GOAL OF THE EXERCISE:
Of all the lines below, return only those starting with the line holding "How can one" and going on through the line holding "Computed backbone of", exactly as written.

**** DATA EXCERPTS ****

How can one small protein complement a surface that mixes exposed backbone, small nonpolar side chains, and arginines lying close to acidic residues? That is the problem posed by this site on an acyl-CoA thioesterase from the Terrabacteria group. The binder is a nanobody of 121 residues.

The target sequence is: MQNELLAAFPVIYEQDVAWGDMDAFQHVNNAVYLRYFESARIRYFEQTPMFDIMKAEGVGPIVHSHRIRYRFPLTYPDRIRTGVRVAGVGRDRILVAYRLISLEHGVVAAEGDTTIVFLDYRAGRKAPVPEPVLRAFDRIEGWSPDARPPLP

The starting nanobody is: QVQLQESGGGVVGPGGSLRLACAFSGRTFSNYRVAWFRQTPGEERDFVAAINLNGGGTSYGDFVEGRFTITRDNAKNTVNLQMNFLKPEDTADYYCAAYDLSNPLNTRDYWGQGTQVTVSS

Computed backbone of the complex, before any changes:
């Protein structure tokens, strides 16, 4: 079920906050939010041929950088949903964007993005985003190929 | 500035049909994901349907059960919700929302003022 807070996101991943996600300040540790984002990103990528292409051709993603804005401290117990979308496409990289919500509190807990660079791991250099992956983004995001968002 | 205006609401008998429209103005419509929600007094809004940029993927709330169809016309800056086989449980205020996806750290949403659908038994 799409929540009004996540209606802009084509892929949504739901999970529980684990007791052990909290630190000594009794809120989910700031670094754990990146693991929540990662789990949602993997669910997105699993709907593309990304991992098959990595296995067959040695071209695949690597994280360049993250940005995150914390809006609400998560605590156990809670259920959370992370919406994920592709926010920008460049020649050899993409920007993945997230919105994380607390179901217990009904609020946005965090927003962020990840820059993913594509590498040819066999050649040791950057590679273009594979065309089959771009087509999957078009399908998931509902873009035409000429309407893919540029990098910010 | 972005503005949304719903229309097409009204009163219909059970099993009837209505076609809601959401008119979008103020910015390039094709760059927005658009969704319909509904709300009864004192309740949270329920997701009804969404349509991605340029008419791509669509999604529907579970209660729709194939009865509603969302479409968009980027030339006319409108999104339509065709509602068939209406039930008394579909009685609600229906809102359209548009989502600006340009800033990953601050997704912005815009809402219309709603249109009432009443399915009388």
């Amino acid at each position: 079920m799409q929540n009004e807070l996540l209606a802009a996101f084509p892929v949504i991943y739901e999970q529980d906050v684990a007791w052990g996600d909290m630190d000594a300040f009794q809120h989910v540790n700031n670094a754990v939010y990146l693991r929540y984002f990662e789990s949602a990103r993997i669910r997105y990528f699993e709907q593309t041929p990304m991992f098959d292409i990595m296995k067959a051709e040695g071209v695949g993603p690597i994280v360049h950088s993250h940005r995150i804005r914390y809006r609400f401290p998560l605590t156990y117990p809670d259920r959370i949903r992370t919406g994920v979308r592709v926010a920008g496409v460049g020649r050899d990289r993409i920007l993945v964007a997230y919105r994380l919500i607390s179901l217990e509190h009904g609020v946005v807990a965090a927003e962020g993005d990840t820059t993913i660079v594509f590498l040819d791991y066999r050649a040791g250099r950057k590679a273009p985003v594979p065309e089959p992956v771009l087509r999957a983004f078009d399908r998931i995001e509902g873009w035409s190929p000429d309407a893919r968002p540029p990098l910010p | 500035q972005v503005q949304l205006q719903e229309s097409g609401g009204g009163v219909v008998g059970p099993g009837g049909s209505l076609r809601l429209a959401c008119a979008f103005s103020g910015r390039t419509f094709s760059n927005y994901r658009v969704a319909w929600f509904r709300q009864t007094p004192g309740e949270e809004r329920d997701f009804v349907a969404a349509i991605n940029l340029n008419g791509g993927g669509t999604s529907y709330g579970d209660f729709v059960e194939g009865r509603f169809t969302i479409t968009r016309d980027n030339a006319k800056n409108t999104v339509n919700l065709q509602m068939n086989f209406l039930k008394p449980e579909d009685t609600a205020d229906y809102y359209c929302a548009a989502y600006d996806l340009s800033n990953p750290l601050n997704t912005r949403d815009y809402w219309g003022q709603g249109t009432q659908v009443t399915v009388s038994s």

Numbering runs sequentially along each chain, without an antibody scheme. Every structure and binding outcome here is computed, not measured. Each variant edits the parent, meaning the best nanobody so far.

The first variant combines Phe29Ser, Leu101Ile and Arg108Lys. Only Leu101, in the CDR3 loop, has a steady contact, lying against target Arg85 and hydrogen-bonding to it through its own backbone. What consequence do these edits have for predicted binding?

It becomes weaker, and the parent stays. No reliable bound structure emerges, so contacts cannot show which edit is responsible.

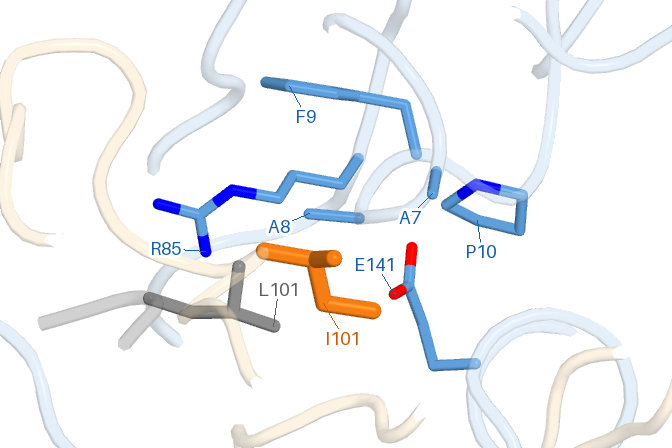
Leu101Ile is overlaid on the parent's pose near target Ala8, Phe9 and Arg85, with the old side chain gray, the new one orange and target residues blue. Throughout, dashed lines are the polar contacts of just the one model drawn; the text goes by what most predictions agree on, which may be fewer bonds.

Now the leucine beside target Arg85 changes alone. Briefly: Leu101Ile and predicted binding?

****
**** DATA EXCERPTS ****

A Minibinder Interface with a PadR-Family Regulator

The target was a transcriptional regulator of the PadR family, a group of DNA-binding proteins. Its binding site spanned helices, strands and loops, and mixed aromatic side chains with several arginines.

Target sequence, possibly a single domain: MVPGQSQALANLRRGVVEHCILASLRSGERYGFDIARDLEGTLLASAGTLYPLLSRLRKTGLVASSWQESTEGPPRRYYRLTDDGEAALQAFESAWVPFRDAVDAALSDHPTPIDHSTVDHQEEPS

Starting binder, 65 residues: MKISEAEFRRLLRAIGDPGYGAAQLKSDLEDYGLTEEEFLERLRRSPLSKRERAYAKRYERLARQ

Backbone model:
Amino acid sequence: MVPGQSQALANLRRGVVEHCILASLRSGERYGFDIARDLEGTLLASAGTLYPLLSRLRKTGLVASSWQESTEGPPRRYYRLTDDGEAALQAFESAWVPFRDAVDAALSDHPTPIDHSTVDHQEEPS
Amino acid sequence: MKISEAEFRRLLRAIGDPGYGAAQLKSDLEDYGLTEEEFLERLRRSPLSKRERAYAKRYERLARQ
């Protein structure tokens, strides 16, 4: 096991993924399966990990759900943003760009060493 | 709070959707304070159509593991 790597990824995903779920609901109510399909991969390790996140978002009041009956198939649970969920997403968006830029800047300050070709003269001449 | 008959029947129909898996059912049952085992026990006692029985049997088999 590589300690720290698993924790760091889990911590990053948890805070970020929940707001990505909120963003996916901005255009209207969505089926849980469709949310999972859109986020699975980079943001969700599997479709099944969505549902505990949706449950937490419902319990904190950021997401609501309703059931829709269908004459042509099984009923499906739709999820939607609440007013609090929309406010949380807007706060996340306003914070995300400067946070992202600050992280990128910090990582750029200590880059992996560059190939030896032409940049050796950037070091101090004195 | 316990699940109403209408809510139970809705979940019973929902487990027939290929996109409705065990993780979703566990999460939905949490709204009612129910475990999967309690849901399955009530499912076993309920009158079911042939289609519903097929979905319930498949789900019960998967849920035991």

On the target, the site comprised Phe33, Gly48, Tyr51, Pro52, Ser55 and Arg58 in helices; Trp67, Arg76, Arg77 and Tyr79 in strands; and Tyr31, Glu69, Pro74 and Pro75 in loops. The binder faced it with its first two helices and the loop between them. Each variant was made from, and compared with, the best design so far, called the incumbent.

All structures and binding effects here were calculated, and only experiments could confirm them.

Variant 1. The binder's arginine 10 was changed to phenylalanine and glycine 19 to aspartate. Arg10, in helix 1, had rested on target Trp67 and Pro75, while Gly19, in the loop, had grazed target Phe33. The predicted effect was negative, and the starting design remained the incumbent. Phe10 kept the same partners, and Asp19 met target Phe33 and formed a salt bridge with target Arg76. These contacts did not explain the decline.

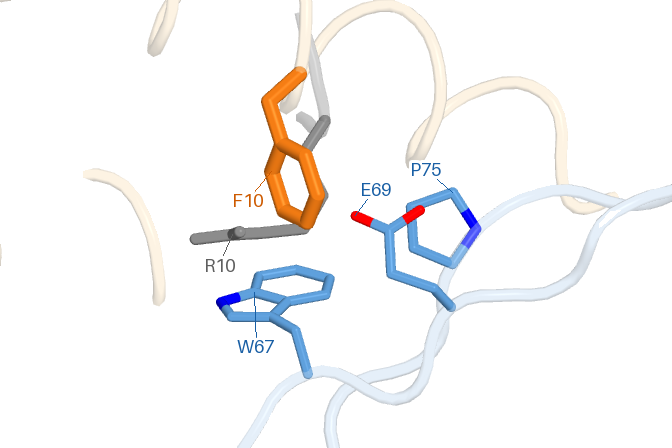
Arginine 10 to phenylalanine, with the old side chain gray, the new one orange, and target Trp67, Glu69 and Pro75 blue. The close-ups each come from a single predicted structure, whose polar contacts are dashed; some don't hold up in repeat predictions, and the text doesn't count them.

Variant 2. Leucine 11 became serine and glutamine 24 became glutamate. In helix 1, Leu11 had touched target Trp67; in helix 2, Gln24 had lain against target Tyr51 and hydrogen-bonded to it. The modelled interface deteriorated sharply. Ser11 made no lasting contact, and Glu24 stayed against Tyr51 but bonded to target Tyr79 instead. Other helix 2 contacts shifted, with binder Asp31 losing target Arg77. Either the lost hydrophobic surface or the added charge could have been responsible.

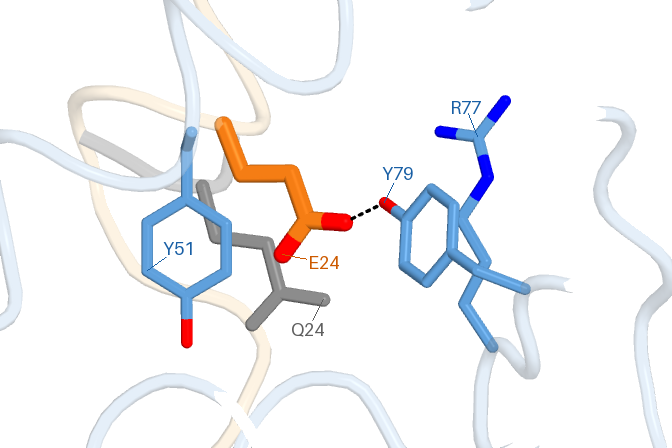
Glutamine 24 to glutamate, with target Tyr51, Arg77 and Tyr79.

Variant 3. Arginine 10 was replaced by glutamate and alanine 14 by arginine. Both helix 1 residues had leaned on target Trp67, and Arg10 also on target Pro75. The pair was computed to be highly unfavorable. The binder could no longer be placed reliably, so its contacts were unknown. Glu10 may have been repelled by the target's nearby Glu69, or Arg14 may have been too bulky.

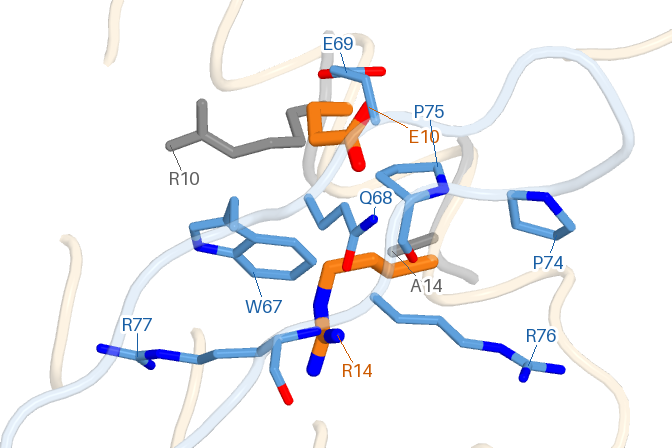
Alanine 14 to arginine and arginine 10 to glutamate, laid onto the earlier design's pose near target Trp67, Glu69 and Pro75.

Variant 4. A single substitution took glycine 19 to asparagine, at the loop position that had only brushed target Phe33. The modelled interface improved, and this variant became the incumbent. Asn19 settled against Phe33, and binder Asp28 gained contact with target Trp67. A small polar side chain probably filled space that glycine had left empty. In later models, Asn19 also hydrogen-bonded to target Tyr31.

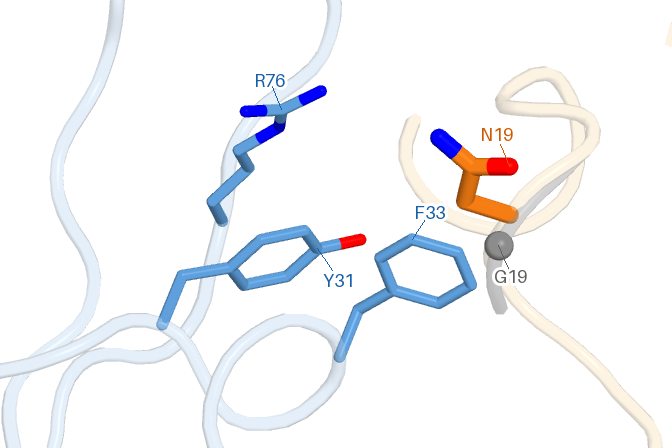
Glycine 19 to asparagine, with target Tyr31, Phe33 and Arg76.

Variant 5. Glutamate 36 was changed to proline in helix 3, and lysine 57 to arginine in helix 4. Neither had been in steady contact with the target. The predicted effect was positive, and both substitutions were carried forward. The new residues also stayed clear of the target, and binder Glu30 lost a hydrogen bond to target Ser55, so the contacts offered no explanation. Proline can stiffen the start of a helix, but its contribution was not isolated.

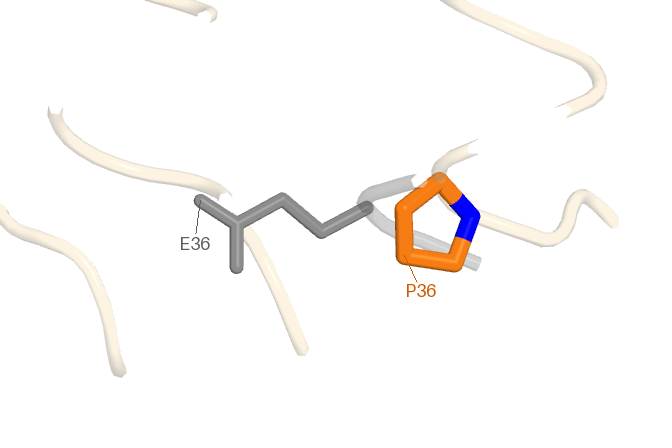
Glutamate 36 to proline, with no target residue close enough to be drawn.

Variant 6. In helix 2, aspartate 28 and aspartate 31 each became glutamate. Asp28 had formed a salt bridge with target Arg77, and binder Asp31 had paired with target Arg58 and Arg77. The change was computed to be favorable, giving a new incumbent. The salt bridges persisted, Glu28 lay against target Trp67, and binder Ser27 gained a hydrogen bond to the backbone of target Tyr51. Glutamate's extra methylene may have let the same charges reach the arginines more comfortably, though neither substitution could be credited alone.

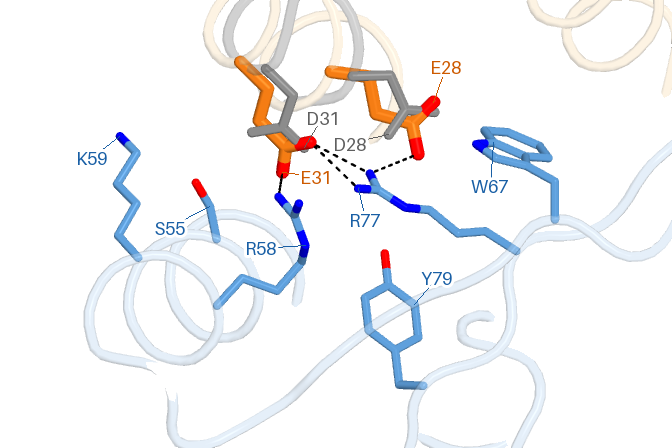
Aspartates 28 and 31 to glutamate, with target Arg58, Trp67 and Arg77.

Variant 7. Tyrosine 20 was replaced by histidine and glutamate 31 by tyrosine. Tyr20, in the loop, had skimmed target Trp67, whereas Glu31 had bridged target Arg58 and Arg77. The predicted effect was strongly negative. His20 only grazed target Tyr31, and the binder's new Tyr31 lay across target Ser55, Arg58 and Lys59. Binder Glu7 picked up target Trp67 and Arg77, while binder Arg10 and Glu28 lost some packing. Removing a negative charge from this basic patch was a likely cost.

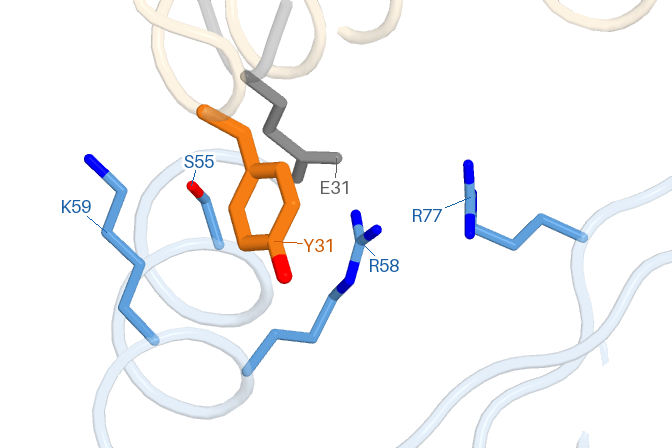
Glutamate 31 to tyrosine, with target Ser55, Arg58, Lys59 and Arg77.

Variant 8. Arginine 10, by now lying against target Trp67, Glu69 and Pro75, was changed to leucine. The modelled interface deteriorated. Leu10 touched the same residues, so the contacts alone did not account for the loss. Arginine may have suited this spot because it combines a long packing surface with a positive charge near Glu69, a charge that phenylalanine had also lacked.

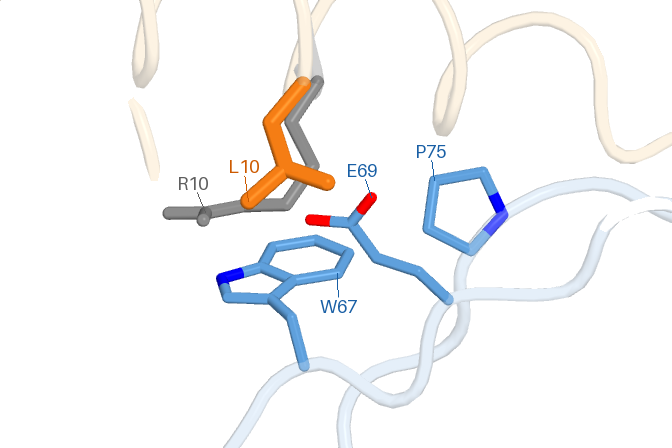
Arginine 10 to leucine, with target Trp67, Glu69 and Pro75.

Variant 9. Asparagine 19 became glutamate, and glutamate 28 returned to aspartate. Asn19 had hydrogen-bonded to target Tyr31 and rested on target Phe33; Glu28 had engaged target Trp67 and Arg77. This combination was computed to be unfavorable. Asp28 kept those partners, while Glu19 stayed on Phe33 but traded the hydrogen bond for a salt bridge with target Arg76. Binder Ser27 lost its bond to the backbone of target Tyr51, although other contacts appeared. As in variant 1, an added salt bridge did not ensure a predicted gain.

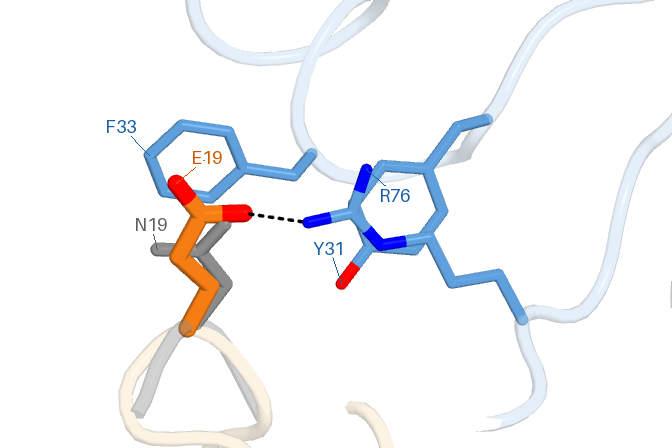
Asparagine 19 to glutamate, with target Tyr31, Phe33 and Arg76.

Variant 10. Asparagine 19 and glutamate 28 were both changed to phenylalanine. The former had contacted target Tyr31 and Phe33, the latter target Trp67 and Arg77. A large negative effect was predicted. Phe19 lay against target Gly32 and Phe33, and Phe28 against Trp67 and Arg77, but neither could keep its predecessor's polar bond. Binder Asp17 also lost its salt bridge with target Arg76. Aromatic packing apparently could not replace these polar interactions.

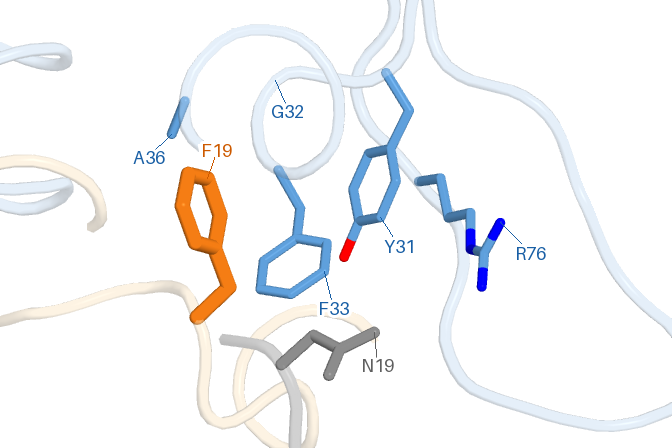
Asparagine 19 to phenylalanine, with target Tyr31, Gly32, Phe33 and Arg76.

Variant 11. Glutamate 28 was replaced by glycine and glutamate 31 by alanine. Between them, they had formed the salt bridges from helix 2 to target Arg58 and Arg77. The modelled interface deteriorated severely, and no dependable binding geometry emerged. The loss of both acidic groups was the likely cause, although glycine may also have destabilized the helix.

****

RESPONSE BELOW:
How can one small protein complement a surface that mixes exposed backbone, small nonpolar side chains, and arginines lying close to acidic residues? That is the problem posed by this site on an acyl-CoA thioesterase from the Terrabacteria group. The binder is a nanobody of 121 residues.

The target sequence is: MQNELLAAFPVIYEQDVAWGDMDAFQHVNNAVYLRYFESARIRYFEQTPMFDIMKAEGVGPIVHSHRIRYRFPLTYPDRIRTGVRVAGVGRDRILVAYRLISLEHGVVAAEGDTTIVFLDYRAGRKAPVPEPVLRAFDRIEGWSPDARPPLP

The starting nanobody is: QVQLQESGGGVVGPGGSLRLACAFSGRTFSNYRVAWFRQTPGEERDFVAAINLNGGGTSYGDFVEGRFTITRDNAKNTVNLQMNFLKPEDTADYYCAAYDLSNPLNTRDYWGQGTQVTVSS

Computed backbone of the complex, before any changes:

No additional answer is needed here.